(Work order): Could you return each line of the material that has "family" in it?

-- Dataset follows --

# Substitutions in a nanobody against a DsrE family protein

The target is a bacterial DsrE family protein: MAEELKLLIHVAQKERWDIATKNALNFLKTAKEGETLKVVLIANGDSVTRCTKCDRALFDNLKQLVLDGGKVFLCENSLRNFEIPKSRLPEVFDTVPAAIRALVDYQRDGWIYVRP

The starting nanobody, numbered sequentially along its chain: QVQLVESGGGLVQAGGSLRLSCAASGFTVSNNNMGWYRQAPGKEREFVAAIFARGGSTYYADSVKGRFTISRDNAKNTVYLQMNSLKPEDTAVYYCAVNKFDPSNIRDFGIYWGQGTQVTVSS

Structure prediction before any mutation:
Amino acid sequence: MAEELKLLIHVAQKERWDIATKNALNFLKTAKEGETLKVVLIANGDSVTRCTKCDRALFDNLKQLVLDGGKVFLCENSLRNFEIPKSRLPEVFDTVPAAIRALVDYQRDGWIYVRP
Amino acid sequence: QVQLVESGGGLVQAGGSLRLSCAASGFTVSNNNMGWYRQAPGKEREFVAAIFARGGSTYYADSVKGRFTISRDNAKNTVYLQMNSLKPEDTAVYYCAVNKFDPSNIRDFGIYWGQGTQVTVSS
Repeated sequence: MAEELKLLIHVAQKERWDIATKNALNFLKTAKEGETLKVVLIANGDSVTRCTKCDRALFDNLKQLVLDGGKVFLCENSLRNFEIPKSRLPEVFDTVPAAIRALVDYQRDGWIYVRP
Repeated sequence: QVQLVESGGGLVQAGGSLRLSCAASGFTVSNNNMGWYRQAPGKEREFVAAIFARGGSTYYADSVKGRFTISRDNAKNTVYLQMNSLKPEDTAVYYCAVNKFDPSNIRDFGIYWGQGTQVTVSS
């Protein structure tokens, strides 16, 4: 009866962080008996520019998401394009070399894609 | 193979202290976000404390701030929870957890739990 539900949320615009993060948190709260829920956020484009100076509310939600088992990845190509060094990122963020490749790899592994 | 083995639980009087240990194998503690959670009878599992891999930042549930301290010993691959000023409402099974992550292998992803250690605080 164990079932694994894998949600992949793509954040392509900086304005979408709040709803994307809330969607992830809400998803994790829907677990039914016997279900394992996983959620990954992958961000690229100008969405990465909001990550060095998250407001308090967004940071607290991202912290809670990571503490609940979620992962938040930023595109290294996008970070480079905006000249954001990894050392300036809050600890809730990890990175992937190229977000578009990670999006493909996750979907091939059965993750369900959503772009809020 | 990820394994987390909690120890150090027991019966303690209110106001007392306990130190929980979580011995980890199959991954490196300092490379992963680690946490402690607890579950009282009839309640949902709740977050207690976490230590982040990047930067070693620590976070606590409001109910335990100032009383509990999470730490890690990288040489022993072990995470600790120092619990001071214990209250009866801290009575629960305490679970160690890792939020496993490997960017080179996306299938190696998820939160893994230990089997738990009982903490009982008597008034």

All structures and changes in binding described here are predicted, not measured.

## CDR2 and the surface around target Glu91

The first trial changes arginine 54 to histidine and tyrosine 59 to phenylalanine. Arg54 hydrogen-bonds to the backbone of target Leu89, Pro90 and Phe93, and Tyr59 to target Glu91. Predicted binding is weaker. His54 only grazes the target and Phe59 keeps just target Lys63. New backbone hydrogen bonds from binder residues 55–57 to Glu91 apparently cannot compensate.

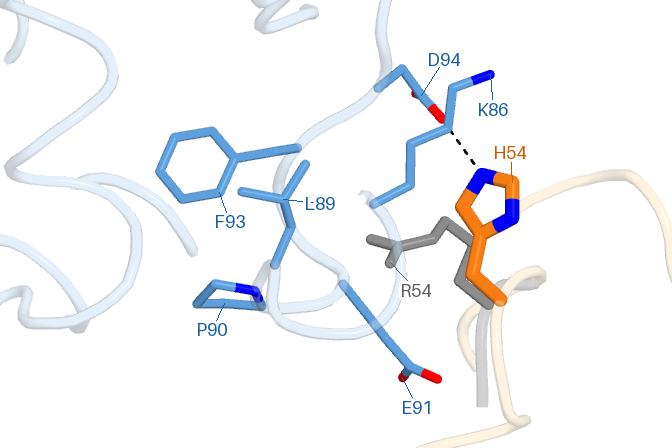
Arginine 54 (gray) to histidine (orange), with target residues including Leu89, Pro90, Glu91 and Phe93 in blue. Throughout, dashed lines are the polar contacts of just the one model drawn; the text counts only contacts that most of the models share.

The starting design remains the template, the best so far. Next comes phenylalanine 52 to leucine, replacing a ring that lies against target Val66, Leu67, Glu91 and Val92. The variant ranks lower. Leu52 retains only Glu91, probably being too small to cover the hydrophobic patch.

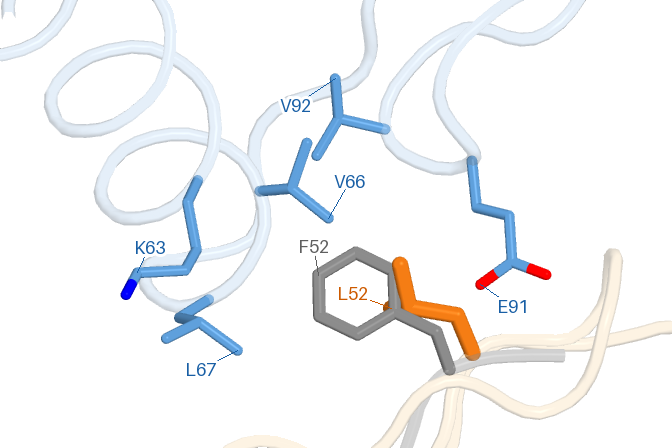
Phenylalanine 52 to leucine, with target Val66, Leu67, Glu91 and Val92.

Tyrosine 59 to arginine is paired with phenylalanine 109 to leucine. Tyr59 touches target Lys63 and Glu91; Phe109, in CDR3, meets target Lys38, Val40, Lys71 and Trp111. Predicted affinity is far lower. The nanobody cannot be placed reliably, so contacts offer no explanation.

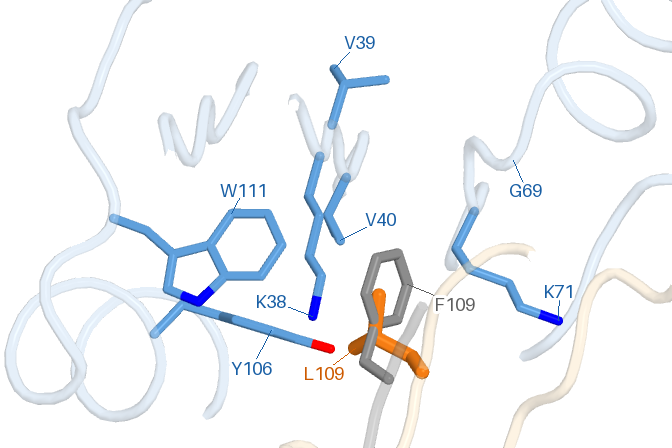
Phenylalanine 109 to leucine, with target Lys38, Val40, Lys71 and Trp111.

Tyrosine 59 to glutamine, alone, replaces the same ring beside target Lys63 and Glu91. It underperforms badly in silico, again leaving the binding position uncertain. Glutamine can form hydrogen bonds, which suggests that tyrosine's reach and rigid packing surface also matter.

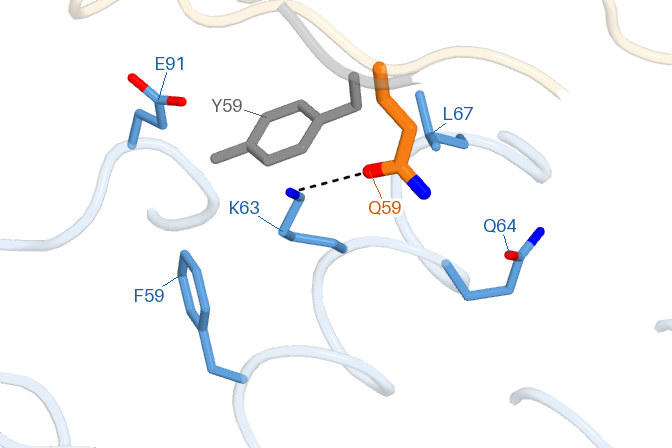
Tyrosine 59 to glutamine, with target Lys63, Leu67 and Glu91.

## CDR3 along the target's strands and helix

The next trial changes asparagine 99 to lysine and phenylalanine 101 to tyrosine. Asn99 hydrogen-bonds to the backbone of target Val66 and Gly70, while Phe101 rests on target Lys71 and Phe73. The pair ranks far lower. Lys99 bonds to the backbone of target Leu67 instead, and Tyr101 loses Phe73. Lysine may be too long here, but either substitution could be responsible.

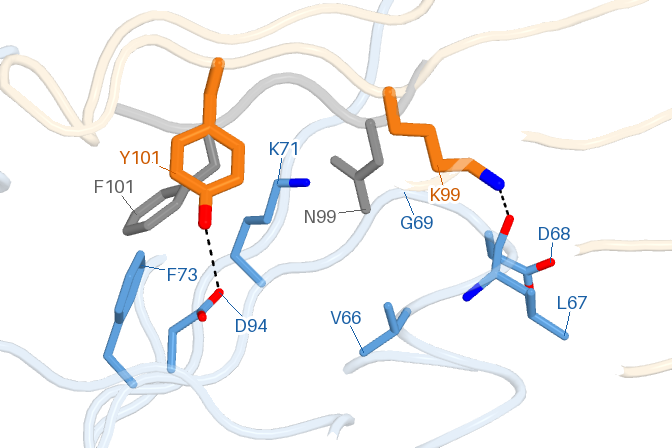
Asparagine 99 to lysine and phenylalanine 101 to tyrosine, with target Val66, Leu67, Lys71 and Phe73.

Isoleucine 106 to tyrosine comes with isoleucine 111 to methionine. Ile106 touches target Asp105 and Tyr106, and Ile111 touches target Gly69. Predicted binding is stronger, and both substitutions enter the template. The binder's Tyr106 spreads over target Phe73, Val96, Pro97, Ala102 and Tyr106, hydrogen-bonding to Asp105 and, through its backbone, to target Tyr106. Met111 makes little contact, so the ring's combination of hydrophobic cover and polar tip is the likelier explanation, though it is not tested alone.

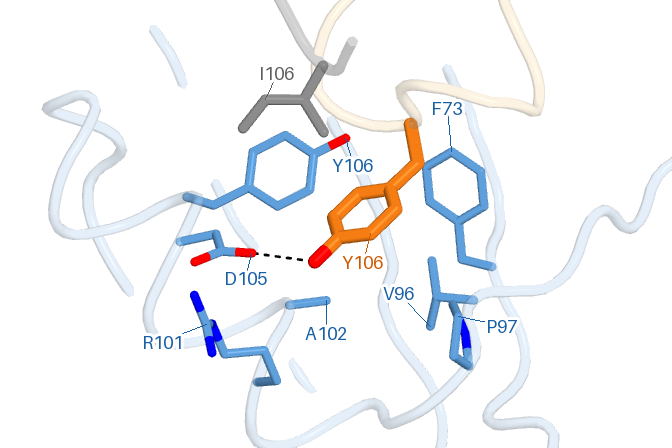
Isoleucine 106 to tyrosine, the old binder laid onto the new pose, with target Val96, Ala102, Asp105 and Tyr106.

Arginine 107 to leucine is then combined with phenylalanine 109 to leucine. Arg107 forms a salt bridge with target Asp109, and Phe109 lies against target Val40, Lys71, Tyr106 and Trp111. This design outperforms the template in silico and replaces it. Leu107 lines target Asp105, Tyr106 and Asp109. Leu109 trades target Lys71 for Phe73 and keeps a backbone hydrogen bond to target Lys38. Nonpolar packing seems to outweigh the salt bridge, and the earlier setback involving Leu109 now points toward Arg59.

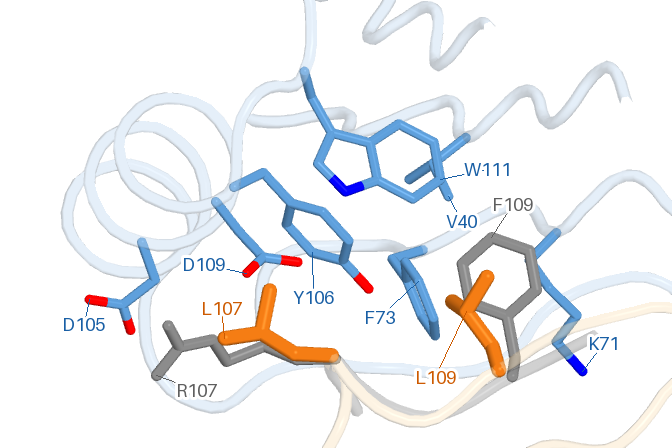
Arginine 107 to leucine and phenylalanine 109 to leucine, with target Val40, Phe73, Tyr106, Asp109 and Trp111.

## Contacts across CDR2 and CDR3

-- Dataset concluded --

(Answer to the problem):
# Substitutions in a nanobody against a DsrE family protein
The target is a bacterial DsrE family protein: MAEELKLLIHVAQKERWDIATKNALNFLKTAKEGETLKVVLIANGDSVTRCTKCDRALFDNLKQLVLDGGKVFLCENSLRNFEIPKSRLPEVFDTVPAAIRALVDYQRDGWIYVRP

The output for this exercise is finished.